Civics: The Mount Vernon Police Tapes: In Secretly Recorded Phone Calls, Officers Say Innocent People Were Framed
In hours of secretly recorded telephone conversations, police officers in Mount Vernon, New York, reveal widespread corruption, brutality and other misconduct in the troubled Westchester County city just north of the Bronx.
Caught on tape by a whistleblower cop, the officers said they witnessed or took part in alarming acts of police misconduct, from framing and beating residents to collaborating with drug dealers, all as part of a culture of impunity within the department’s narcotics unit.
The Mount Vernon police tapes, obtained exclusively by Gothamist/WNYC, were recorded from 2017 to this year by Murashea Bovell, a 12-year veteran of the department who has been blowing the whistle on misconduct for years.

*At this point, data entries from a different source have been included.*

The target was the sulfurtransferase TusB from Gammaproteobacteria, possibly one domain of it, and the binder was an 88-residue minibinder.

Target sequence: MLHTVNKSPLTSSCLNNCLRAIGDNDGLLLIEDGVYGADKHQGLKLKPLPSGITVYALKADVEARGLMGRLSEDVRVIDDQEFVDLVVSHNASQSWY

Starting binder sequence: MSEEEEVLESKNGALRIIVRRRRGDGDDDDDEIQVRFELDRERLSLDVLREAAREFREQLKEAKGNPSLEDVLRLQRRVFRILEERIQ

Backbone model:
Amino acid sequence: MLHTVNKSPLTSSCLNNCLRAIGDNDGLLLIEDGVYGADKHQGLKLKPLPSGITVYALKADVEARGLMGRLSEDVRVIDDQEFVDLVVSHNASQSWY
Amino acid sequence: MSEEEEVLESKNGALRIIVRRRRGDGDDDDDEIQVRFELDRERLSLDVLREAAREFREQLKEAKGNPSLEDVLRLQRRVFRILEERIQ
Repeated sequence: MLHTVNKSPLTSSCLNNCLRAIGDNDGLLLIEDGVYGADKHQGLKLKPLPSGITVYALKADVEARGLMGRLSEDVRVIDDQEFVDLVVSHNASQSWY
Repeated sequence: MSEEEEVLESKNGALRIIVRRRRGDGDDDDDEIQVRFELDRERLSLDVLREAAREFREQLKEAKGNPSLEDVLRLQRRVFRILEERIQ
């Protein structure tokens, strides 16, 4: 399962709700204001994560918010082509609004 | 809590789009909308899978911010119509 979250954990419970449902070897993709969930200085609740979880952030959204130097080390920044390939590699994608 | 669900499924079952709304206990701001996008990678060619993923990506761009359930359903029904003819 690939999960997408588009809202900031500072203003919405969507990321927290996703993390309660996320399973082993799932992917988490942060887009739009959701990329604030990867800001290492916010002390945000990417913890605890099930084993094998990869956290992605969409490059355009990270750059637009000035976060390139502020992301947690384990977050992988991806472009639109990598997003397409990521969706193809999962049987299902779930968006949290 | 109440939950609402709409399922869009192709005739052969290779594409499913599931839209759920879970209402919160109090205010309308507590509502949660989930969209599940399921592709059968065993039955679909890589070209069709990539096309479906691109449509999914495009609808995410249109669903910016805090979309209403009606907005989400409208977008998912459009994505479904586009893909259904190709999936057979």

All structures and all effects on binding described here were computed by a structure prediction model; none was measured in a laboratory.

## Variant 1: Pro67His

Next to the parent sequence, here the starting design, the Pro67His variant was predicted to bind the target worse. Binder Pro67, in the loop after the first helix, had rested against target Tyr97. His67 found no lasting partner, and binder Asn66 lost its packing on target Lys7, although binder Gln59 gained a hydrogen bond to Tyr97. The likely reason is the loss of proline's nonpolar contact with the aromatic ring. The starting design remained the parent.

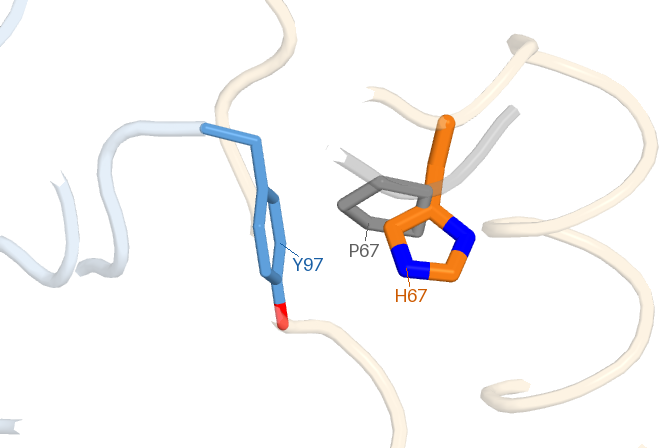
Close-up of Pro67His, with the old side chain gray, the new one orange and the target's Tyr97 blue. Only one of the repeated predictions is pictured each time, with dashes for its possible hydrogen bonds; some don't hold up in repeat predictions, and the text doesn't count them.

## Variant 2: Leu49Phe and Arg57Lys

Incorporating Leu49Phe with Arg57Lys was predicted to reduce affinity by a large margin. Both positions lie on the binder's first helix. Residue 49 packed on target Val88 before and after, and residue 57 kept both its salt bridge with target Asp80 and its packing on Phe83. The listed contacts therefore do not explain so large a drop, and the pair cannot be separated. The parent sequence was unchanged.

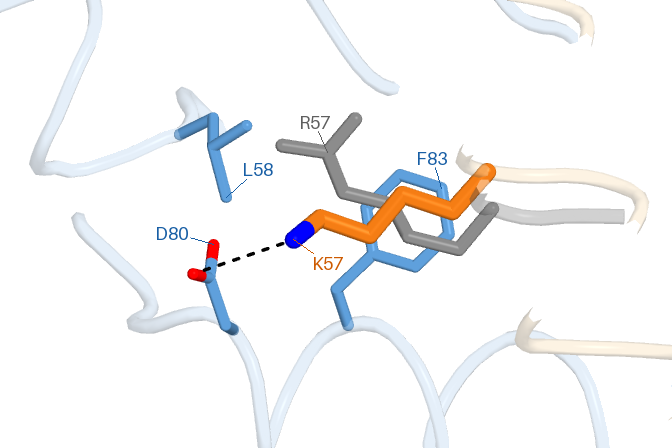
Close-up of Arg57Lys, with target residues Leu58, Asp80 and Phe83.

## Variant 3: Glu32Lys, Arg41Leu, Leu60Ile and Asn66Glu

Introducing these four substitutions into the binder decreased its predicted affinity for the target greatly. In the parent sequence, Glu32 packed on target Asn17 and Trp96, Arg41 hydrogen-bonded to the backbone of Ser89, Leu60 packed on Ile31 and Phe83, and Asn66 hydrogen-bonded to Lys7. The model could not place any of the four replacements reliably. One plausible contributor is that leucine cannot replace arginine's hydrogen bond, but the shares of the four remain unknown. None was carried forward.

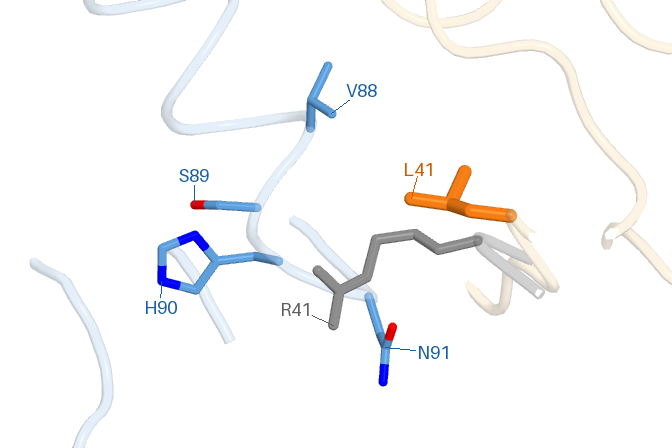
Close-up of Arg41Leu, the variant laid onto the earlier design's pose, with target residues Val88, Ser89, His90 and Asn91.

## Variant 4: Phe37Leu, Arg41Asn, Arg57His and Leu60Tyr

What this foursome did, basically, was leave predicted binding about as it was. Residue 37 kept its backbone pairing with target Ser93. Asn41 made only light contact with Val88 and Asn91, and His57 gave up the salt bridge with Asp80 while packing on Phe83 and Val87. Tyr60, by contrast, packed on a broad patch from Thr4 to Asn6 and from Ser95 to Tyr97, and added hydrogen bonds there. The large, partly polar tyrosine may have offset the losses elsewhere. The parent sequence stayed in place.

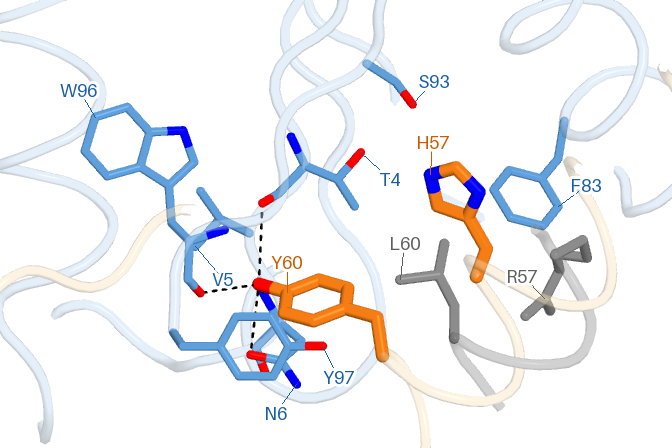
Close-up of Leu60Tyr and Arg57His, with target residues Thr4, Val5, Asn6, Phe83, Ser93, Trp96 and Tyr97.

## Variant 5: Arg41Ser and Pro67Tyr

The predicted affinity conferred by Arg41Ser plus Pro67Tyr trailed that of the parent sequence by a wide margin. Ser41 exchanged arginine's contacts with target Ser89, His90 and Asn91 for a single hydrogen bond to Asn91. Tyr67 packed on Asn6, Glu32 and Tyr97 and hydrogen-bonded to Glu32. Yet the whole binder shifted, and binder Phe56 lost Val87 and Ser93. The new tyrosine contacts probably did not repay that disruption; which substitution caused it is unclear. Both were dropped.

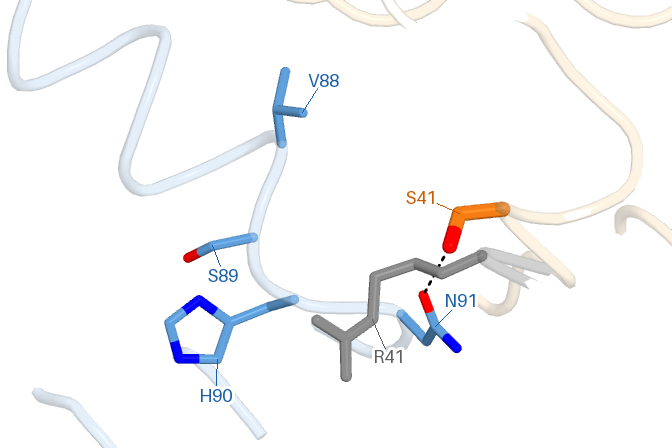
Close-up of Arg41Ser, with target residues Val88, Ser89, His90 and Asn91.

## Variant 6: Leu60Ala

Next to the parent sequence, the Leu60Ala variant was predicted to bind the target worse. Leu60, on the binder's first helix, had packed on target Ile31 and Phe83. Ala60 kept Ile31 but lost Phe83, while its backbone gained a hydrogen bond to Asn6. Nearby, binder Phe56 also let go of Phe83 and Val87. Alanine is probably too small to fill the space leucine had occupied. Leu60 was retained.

In 2014 and 2015, Bovell reported his colleagues’ alleged corruption and brutality in confidential complaints to the city and a lawsuit against the city, which was dismissed on procedural grounds. But he saw little change, so he began quietly recording his colleagues to substantiate his own claims.
“I need to have something tangible,” he told Gothamist/WNYC. “Something to prove that what I was saying is true, and wouldn’t fall on deaf ears if the time came.”